The final section of the conversation goes somewhere more thoughtful than most AI discussions do. Fahad raises the problem directly: a lot of people learned by shadowing, carrying the bag, and doing administrative work that AI can now eliminate. So how does the next generation get developed if the apprenticeship layer gets hollowed out?


Scott does not pretend to have a perfect answer. But he does give useful guidance: find spaces where AI cannot easily replace what you do, keep learning, and do not over-rotate on the mythical perfect opportunity. Take a role, learn fast, excel in it, and let that become the next step. It is not a comforting answer, but it is an honest one. The economy is being rewritten. The playbook is moving. The best response is not paralysis. It is adaptability.

Closing Advice

The strongest idea in this episode is that GTM executive search is really a role-design discipline disguised as a recruiting discipline.


If you define the wrong problem, you hire the wrong leader. If you chase the most attractive candidate instead of the best fit for the actual story, you get burned. If you assume AI replaces the craft, you miss that it is actually raising the value of the most human parts of the craft. And if you keep organizing GTM around internal boundaries instead of customer experience, you force friction into the system that no title can solve.

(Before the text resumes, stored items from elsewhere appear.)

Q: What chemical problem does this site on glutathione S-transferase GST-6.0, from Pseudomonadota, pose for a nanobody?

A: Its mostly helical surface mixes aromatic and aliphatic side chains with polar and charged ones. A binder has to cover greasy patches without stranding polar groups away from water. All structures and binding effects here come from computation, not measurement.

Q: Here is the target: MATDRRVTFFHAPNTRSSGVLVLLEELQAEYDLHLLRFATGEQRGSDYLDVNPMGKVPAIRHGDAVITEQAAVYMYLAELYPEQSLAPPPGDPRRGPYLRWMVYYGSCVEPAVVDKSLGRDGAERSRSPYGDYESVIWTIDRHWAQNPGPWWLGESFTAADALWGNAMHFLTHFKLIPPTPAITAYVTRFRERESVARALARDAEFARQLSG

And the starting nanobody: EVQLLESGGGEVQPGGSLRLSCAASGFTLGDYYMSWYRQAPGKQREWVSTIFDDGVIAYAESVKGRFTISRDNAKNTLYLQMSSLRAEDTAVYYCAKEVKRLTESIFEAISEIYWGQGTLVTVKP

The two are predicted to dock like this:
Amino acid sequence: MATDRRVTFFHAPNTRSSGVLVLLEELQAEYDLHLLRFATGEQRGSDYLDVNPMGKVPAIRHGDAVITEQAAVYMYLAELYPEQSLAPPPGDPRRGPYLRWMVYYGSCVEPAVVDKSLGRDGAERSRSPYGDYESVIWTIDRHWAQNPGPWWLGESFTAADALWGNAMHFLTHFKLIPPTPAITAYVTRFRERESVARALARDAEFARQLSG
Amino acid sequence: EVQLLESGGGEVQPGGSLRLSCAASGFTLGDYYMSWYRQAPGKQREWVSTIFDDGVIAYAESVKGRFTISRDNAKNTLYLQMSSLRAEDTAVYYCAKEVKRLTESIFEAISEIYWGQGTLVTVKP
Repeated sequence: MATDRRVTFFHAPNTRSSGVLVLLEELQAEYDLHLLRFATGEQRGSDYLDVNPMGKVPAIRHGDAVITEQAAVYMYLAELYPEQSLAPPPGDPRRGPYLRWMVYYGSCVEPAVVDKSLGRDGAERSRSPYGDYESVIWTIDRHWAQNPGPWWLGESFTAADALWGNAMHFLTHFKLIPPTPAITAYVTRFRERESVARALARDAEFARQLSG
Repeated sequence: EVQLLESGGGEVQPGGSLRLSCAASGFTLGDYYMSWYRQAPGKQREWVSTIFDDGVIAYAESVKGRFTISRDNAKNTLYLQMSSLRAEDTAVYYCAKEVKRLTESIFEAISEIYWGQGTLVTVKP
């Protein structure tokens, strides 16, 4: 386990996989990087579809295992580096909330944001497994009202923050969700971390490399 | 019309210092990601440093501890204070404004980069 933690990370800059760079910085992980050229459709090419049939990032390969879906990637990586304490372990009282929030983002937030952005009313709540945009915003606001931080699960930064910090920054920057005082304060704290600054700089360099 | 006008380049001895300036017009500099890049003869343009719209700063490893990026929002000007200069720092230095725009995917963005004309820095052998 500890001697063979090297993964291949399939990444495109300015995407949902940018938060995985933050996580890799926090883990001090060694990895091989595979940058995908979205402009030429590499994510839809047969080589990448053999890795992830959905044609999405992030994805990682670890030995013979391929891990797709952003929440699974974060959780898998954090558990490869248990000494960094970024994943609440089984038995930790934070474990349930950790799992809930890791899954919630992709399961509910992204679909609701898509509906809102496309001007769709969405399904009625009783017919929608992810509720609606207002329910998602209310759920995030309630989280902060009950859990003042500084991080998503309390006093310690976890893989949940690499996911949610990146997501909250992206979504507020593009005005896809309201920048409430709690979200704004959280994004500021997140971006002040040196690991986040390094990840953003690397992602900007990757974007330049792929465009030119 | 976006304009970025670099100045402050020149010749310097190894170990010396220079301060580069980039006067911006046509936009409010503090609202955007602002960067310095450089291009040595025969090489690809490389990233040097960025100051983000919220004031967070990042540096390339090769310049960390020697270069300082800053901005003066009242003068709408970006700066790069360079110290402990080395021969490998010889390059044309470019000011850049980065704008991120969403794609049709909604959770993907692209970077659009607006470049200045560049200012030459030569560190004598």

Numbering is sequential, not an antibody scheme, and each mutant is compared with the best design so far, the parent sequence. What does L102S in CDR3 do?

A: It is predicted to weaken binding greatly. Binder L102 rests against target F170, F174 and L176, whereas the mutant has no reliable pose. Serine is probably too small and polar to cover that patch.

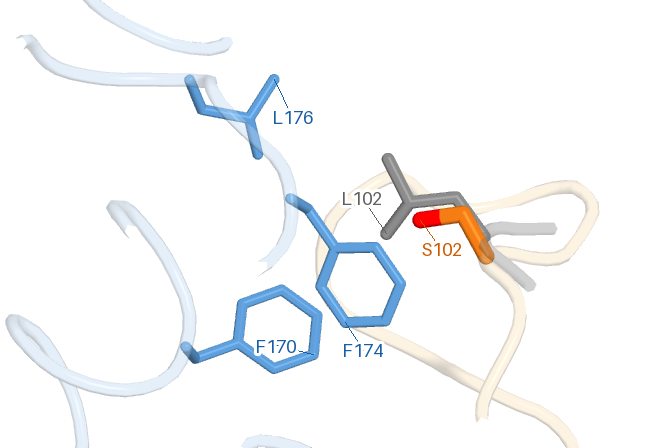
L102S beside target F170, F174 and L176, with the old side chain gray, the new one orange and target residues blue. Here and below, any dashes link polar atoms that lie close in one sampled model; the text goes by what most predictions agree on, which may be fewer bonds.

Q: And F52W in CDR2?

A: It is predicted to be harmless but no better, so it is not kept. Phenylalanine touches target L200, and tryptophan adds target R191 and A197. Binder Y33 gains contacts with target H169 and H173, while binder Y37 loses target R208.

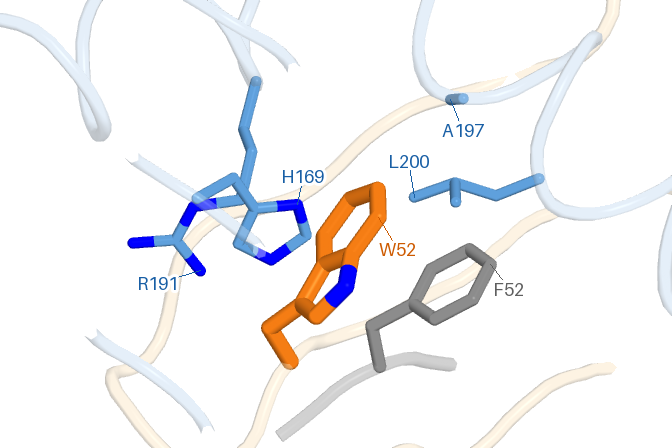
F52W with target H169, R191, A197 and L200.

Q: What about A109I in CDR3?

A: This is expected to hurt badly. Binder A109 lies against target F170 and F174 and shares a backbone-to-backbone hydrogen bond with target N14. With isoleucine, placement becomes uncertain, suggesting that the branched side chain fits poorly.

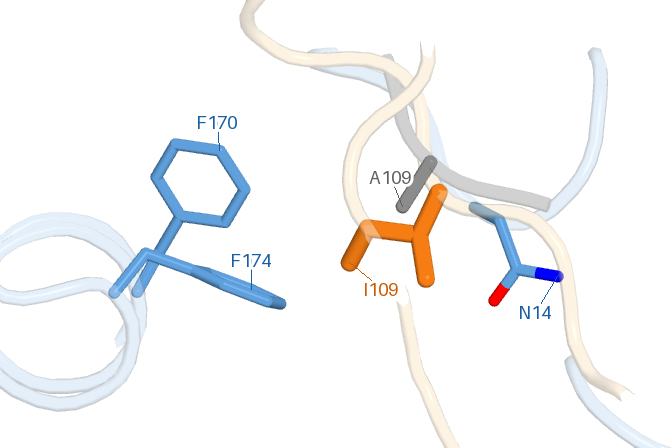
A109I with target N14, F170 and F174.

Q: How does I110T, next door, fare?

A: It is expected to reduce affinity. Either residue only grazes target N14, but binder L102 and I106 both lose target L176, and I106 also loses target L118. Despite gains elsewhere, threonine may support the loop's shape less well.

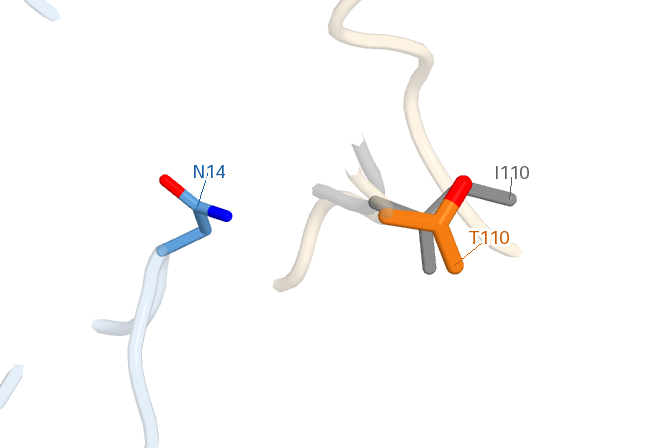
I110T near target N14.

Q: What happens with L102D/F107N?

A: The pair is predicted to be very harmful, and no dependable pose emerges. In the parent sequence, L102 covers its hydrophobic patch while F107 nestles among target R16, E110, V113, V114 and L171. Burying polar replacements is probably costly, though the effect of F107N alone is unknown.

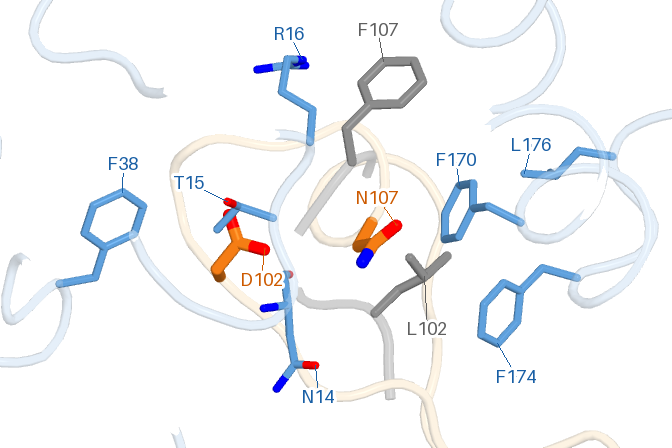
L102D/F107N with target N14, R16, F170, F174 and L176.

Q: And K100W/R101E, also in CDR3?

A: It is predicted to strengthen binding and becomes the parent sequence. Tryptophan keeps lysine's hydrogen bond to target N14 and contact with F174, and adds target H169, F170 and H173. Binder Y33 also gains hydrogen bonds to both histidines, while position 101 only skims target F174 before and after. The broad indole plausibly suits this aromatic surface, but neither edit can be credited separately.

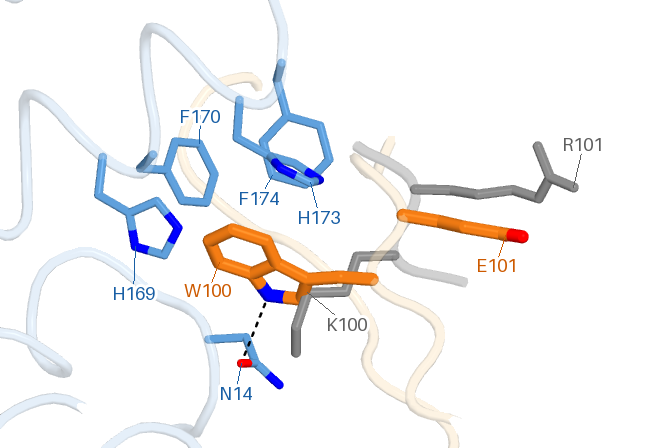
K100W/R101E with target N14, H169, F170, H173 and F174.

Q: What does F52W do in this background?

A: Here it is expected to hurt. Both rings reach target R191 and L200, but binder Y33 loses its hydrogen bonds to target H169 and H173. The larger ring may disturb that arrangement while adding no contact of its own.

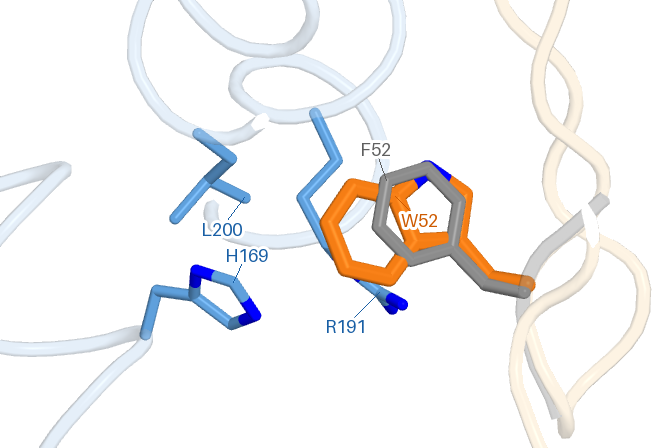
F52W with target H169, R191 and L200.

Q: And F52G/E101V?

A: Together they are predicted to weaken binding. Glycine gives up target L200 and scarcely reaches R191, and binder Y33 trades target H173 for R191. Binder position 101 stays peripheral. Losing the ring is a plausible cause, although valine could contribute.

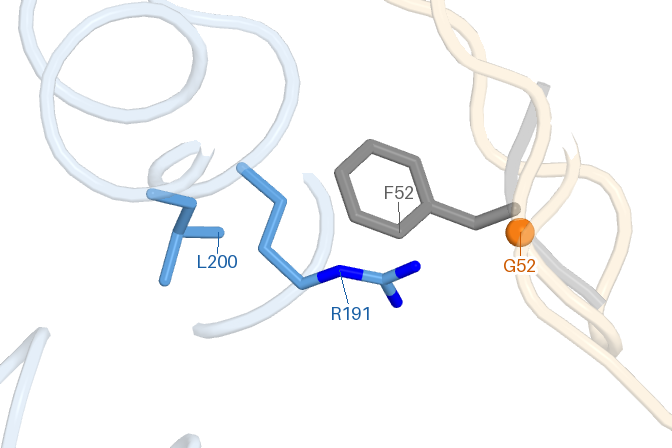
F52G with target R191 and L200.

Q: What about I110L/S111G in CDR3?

Scott’s advice is better than most because it is grounded in operating reality. Slow down long enough to understand the role. Be honest about readiness. Hire for the next stage, not the vanity title. And build search around the thing that still compounds after the tools level the playing field: trust.

Best Quotes

  • “What problem are you really trying to solve?”
  • “The relationship is the vast majority of it.”
  • “The customer doesn’t see its experience with you as disparate journeys.”
  • “AI makes that a commodity in a minute.”
  • “The right talent makes all the difference.”
  • “Disruption creates opportunity.”

What To Do Next

  • Rewrite your hiring brief around the business problem, not the title.
  • Ask what has to change in the next 6, 12, and 24 months before you ask who should own it.
  • Pressure-test product and motion readiness before hiring senior GTM talent.
  • A strong enterprise seller cannot fix a product that is not ready for enterprise selling.
  • Separate “best candidate” from “best fit.”
  • Align the role, the company story, and the compensation before you chase a purple unicorn you cannot realistically attract.
  • Build evaluation around motion and buyer depth, not vague sector matching.
  • SMB, enterprise, PLG, and regulated sales environments create genuinely different role requirements.
  • Design GTM from the outside in.
  • Map the customer journey first, then organize your marketing, sales, and customer success handoffs around that experience.
  • Use AI to remove drag, not judgment.
  • Let it handle synthesis and efficiency so your team can spend more time on interviews, alignment, and trust-building.
  • For anyone building a GTM search career, major in one thing and build minors around it.
  • Pattern recognition compounds, but only if you stay curious enough to widen your range over time.

About The Guest

Scott Wielar is a Partner at JM Search and leads the firm’s commercial/go-to-market team. He focuses on recruiting senior commercial leaders for private and growth equity-backed businesses, and brings prior experience as a CRO, president, CMO, and leadership consultant across the private equity ecosystem.